An interesting loophole managed to find its way into the new fuel economy standards, which require cars and light trucks to reach 54.5 miles per gallon by 2025.
The proposed standards, which are currently in the comment period, have received wide acceptance, even from the auto industry.
But the rules allow automakers to raise the fuel efficiency of light trucks, which conveniently include SUVs, much more slowly than for cars.
Calling SUVs "light trucks" is the same loophole that led to the boom in gas-guzzling SUVs. Automakers favored building SUVs to take advantage of the weaker standards, which effectively stagnated fuel economy for 20 years.
Leaving this loophole will spur production of even more SUVs, and the auto industry is attempting to weaken these already-inadequate standards.
The new fuel economy standards should require SUVs to reach the same standards at the same time as cars.
Also, several standards in the rules would actually allow greenhouse gas emissions from vehicles to increase, rather than requring them to decline each year, as they should.
And the rules allow automakers to make small, incremental improvements on existing technology, rather than focusing on innovation. As a result, in 2025, the U.S. fleet would still do no better than what some cars can already achieve today.

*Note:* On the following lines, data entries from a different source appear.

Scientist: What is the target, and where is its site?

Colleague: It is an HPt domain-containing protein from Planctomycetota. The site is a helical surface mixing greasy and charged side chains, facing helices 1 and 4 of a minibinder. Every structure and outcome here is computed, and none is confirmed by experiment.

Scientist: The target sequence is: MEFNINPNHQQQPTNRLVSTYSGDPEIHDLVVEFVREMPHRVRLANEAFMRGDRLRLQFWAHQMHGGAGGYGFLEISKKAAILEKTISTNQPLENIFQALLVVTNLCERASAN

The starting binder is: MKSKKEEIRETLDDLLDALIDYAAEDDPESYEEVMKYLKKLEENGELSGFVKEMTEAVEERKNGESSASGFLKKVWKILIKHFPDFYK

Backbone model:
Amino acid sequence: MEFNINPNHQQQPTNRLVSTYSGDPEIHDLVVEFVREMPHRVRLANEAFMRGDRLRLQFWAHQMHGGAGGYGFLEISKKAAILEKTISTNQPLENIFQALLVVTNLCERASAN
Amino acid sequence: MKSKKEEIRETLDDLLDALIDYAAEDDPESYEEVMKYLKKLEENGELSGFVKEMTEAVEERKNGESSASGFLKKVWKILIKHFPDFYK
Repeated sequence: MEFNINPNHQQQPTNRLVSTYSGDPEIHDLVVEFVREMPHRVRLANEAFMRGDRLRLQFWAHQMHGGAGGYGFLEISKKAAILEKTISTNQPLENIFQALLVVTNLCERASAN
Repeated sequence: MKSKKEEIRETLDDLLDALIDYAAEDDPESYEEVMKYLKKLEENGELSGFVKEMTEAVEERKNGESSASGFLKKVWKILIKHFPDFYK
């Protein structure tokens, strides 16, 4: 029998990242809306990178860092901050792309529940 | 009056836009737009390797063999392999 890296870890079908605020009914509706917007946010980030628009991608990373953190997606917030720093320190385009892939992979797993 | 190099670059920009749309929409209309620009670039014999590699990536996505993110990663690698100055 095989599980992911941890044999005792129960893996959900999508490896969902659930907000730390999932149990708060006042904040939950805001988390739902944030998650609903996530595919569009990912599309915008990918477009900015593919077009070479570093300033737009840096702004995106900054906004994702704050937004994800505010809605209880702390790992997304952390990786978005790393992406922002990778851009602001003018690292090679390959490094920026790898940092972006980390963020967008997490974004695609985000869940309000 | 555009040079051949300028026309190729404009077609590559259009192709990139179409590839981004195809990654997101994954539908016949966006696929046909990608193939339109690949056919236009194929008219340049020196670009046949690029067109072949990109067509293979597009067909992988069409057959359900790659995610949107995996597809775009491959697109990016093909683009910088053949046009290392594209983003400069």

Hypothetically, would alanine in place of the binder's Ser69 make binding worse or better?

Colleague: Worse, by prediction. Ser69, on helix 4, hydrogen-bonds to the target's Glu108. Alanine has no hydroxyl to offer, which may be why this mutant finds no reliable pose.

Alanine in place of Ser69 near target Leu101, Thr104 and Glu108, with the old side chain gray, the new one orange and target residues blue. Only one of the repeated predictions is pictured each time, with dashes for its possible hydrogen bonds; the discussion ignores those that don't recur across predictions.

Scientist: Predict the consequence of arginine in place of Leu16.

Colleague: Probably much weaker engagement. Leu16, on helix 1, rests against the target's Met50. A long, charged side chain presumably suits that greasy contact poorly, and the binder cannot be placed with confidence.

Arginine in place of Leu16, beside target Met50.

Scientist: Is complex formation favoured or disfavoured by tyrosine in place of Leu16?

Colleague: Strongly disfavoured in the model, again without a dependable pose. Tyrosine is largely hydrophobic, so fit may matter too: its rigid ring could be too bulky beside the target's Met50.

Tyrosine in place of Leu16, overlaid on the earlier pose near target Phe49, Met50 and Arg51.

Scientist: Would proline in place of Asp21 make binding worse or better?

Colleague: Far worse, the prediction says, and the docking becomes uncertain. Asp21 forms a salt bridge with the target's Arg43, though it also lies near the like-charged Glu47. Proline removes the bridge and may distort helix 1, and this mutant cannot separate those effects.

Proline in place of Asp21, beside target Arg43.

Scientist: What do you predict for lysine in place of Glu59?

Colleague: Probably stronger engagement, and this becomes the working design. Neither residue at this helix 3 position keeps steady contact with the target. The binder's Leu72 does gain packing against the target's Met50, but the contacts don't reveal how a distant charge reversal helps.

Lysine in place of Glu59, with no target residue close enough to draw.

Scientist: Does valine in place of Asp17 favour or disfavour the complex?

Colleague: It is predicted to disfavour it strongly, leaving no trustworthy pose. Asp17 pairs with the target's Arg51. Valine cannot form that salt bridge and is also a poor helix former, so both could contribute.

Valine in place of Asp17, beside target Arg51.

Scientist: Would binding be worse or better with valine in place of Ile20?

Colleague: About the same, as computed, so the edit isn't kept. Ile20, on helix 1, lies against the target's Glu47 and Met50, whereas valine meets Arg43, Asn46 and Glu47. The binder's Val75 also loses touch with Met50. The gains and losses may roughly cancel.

Rather than pushing the industry to make more efficient, smaller vehicles, the rules support building more trucks and SUVs that won’t have to improve their mileage standards at the same rate as passenger cars. Overall, these rules will mean that greenhouse gas emissions from our transportation sector will still
increase.
And the US will still lag behind the European Union, China and Japan, as we do today.
20% of all greenhouse gas pollution in the US comes from the
cars and light trucks we drive. Improving fuel economy and GHG standards is the single, easiest way to reduce our nation’s carbon footprint.